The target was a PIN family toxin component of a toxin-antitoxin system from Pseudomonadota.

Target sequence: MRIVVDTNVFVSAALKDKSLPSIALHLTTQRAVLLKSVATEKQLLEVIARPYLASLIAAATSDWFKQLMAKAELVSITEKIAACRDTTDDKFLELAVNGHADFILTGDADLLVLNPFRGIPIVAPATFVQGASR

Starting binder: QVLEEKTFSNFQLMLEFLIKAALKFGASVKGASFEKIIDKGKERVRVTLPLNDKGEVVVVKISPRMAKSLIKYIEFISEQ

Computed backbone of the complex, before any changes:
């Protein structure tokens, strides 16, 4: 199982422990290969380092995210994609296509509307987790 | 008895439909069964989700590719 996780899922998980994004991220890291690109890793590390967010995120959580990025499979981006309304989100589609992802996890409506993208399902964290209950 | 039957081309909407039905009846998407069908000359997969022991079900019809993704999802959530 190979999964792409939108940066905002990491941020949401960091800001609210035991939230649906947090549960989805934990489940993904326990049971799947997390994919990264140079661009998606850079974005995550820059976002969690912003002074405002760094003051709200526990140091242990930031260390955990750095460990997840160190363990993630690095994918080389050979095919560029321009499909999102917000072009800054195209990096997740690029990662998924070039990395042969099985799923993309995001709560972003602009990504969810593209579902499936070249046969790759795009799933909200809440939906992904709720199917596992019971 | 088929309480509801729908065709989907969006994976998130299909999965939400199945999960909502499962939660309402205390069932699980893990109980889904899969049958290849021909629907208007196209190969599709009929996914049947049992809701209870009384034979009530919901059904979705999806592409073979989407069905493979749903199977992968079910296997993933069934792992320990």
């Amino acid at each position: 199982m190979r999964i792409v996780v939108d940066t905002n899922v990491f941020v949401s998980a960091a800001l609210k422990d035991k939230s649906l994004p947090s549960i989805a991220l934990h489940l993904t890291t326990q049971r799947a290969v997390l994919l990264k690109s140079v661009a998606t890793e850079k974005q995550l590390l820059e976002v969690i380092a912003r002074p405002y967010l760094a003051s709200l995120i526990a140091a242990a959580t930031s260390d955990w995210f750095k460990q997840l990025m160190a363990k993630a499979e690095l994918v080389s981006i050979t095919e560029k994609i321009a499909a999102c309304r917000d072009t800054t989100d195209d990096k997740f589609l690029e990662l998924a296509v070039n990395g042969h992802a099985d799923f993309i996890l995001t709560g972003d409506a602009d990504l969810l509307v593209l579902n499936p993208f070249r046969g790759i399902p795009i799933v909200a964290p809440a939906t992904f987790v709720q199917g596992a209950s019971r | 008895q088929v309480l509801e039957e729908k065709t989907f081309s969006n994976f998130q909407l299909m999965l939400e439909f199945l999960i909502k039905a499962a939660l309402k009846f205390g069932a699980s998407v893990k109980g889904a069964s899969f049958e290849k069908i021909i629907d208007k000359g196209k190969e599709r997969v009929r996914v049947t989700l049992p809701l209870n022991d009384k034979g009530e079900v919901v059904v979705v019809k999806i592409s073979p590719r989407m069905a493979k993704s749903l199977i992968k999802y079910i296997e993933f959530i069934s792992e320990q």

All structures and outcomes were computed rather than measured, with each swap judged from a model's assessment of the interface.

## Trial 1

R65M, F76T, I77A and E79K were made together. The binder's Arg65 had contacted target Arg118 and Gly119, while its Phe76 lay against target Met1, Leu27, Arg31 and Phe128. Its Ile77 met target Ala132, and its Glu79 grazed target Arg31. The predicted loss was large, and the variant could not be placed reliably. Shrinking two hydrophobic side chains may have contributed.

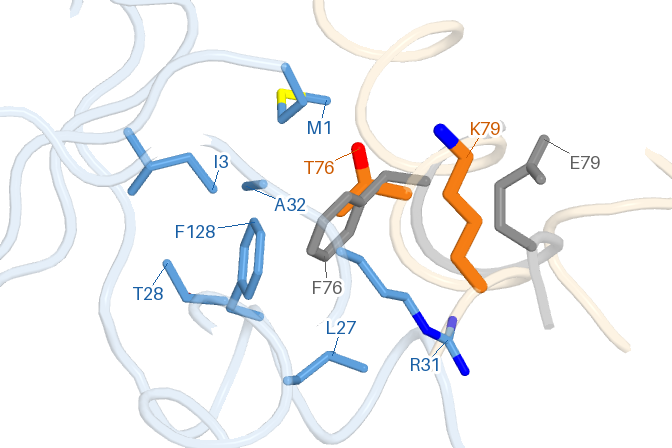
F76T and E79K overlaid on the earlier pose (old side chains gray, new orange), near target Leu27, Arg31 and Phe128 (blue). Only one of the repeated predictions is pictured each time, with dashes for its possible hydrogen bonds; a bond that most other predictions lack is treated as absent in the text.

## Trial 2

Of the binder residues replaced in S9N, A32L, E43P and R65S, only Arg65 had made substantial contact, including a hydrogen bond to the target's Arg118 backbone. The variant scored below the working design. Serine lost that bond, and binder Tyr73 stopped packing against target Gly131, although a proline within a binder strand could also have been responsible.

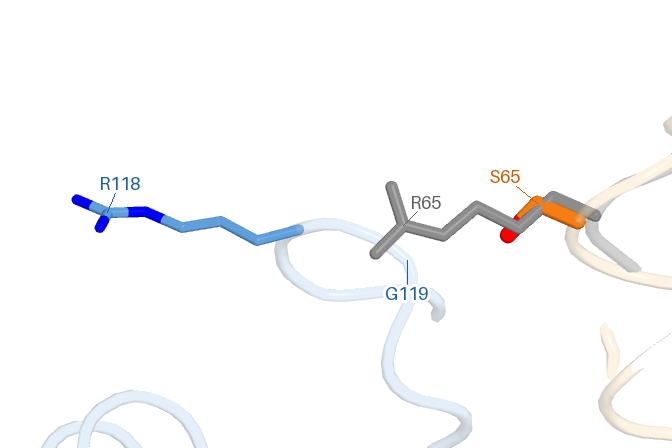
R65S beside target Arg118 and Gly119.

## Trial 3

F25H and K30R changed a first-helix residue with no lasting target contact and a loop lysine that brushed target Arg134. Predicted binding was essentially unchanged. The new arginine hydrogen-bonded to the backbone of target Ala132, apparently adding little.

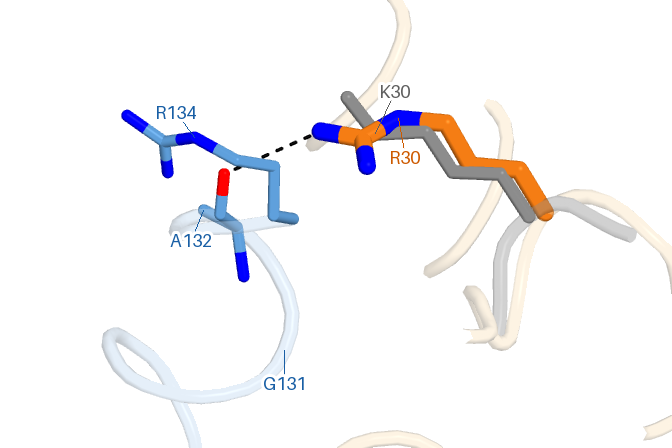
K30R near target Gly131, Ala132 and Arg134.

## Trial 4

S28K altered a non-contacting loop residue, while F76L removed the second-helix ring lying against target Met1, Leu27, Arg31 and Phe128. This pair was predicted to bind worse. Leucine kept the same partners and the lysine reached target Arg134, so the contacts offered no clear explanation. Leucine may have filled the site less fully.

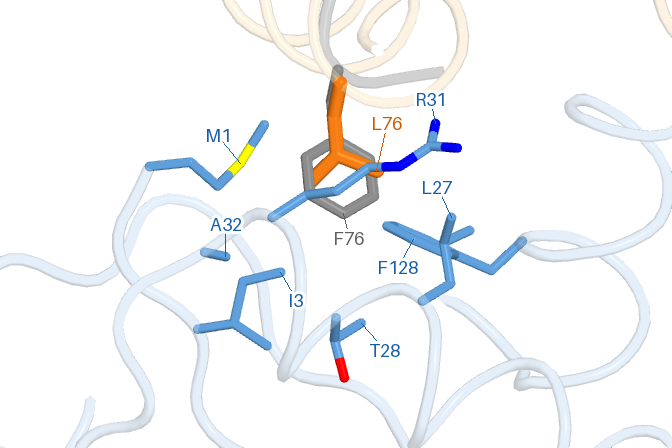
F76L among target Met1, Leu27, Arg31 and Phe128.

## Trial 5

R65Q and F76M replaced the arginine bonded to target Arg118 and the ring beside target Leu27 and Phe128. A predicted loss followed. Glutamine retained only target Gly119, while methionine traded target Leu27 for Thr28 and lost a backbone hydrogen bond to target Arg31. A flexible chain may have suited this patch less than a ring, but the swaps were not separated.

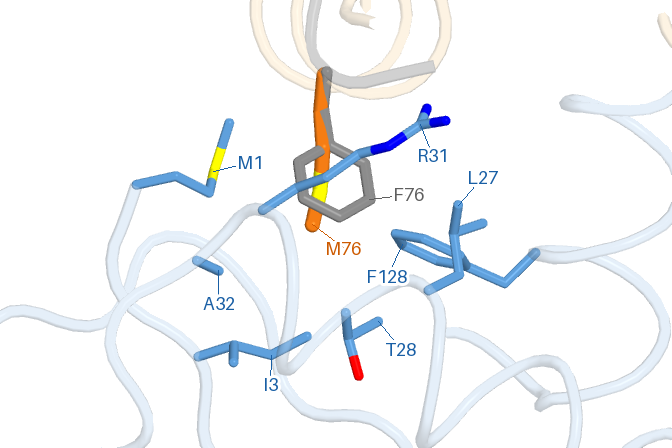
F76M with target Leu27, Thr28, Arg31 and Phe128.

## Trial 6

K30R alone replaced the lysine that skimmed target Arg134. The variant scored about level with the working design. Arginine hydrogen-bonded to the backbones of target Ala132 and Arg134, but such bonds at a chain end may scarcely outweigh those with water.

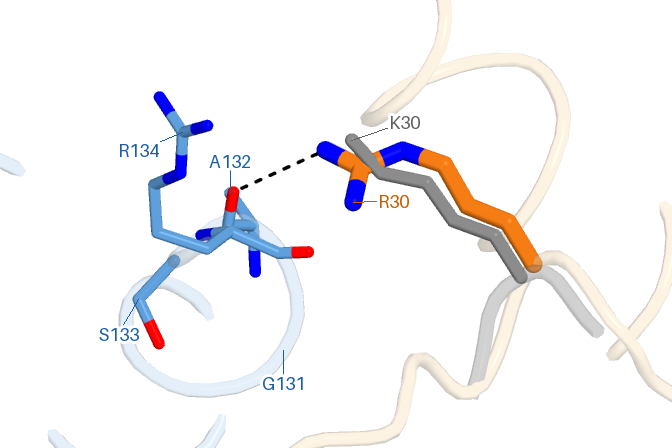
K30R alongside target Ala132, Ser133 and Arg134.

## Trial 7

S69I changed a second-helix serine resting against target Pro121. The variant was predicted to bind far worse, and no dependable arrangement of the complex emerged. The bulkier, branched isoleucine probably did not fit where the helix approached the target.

=====

WORK TO BE COMPLETED ▸
Restate word for word only the lines running from the beginning of the data to the line holding "Computed backbone of", both included.

RESPONSE TO THE TASK ▸
The target was a PIN family toxin component of a toxin-antitoxin system from Pseudomonadota.

Target sequence: MRIVVDTNVFVSAALKDKSLPSIALHLTTQRAVLLKSVATEKQLLEVIARPYLASLIAAATSDWFKQLMAKAELVSITEKIAACRDTTDDKFLELAVNGHADFILTGDADLLVLNPFRGIPIVAPATFVQGASR

Starting binder: QVLEEKTFSNFQLMLEFLIKAALKFGASVKGASFEKIIDKGKERVRVTLPLNDKGEVVVVKISPRMAKSLIKYIEFISEQ

Computed backbone of the complex, before any changes:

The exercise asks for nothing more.